If it wasn’t for the rain, and summer in Glasgow inevitably brings rain, then I would have done the Dionne and walked on by the Oran Mor consequently missing Ette, Call to Mind, The Royal Male and The Moth & The Mirror. However, the grey sky seemed determined to drive me inside and, duly, it was so.
Already onstage but obviously in possession of an up to date weather report were Call To Mind and, as if complementing their very musical purpose, they provided a soundtrack appropriate to the dull, dreich weather. Some might have called their set a concerto in minor chord misery yet they and the drizzle seemed a match made in heaven.
Talking of heaven, Moth and the Mirror then took to the stage with the angel that is Stacey Sievwright out front to persuade all who might listen that there was such a thing as hope and, whilst almost as mellow and melancholy as their predecessors on stage, they had a purity of musical purpose that would drive even the unbeliever to consider an act of worship in their honour. They even made the room smell of caramel. How many bands can do that?

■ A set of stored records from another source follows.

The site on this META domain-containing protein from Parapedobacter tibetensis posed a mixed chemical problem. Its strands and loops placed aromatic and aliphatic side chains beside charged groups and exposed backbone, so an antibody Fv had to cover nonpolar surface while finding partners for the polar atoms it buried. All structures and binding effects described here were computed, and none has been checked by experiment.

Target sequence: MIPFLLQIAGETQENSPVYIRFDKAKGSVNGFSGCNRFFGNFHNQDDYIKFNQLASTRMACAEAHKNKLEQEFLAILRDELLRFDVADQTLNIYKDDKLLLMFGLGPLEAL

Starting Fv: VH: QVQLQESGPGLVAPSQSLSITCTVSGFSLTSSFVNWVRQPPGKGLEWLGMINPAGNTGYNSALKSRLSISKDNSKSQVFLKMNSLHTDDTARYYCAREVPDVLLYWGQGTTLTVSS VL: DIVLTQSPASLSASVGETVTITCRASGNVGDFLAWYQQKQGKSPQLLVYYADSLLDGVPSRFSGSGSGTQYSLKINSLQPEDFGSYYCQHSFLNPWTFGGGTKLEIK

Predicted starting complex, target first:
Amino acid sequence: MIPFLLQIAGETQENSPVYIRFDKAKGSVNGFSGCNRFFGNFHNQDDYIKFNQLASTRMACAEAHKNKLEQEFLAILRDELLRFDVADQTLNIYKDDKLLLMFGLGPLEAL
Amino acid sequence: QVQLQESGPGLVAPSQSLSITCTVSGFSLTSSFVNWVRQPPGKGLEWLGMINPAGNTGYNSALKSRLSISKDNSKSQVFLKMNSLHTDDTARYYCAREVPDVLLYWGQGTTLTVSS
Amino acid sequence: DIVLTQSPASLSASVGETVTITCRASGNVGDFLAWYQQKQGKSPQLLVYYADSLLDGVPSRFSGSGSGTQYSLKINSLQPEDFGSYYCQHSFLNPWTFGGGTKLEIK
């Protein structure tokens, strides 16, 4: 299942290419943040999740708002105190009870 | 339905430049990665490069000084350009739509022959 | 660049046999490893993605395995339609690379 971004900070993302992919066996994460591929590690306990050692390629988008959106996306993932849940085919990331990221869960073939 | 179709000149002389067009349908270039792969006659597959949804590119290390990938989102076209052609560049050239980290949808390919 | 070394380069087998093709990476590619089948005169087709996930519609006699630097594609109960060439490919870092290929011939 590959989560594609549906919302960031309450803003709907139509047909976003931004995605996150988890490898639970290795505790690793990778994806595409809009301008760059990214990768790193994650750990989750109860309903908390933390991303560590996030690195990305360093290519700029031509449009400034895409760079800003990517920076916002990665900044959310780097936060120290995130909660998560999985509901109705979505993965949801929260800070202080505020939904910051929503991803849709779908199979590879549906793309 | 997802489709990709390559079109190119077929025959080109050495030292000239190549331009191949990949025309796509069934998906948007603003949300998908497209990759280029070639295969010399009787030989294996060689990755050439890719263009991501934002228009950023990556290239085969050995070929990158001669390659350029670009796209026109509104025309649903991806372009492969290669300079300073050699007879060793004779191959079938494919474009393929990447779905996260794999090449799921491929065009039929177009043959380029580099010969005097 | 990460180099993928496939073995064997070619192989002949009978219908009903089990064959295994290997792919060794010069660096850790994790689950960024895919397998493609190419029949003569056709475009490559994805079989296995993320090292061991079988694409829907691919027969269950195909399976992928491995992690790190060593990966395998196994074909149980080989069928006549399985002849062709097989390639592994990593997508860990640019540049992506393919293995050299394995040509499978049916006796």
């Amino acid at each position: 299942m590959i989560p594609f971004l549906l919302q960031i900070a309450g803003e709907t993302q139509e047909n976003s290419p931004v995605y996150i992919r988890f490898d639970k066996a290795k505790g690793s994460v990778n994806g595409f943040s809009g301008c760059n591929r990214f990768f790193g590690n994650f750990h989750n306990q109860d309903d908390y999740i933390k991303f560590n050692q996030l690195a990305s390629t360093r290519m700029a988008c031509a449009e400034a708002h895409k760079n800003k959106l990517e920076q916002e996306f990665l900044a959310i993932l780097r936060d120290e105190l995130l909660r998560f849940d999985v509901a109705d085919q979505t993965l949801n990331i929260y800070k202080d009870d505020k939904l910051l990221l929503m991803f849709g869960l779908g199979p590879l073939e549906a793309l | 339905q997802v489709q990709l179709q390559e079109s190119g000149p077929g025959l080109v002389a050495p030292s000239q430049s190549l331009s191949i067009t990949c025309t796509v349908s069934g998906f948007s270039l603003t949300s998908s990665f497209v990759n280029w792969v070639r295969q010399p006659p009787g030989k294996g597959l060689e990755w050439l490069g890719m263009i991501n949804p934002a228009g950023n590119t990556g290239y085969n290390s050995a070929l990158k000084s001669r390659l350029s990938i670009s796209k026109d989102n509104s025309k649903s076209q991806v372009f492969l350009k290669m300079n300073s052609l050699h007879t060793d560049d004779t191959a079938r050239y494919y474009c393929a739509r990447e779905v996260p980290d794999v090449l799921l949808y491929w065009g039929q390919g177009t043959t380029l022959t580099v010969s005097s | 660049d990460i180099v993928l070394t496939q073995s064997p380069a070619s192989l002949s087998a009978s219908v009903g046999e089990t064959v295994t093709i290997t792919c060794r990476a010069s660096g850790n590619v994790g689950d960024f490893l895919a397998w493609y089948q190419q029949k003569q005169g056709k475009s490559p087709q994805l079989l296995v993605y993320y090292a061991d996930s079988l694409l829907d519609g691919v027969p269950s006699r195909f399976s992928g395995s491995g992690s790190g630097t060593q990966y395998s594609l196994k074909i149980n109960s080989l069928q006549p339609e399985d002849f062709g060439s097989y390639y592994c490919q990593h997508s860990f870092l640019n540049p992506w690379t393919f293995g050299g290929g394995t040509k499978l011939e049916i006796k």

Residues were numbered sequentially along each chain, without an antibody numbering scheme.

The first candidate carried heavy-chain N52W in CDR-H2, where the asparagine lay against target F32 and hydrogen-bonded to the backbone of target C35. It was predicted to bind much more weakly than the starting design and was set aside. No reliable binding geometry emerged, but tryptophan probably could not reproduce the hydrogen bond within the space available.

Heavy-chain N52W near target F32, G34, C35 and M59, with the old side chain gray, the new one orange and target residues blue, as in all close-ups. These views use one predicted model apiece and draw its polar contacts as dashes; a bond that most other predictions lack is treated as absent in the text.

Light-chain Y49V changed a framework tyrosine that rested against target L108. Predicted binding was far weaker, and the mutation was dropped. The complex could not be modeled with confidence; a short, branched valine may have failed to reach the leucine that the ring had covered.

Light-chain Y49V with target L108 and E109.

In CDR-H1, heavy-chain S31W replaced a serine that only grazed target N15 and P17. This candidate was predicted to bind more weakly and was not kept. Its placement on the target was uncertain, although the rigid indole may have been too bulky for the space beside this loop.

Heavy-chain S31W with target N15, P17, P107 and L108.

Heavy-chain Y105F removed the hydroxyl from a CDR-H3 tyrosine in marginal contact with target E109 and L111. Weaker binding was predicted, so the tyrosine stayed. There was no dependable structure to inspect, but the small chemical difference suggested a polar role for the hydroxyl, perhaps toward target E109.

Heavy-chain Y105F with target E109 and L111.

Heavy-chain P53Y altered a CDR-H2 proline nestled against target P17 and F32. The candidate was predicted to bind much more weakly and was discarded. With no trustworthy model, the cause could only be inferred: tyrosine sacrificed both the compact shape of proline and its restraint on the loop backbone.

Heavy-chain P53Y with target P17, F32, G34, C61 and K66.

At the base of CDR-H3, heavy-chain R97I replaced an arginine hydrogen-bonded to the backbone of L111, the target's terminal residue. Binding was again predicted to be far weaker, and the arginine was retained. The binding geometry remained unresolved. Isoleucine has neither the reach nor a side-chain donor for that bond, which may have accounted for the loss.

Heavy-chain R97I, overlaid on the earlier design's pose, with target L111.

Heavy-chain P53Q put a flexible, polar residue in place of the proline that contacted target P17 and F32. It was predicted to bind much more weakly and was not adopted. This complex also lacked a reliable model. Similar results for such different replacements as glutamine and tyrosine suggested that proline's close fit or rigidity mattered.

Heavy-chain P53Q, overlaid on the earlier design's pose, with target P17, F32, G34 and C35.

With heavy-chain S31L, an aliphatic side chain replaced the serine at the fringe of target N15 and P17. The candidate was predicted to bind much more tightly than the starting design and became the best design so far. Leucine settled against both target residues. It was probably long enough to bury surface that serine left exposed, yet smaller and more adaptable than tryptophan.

The Royal Male – a new band fronted by Woodenbox’s Ali Downer – also had that purity of purpose with their keyboard led songs showing that melody and wistful lyrics still have their place in modern day music. Remarkably, this was their first public outing and, four strong and studious as they were, you could sense that they would always be believers in the power of a good song.
Headlining, and apparently also making a debut, were Ette. Cursory research indicated that this was the solo project of Carla Easton – of Teen Canteen – made a reality in collaboration with a bunch of borrowed musicians including Joe “Sunshine” Kane. Pop sensibilities were always obvious as was a reverential affection for those synth pop sounds of days gone by and, much as with the time honoured Mars Bar, there was a certain sugary satisfaction to be had by all in attendance.
Time for another weather report. Let’s look outside. It is still raining. Ho Hum.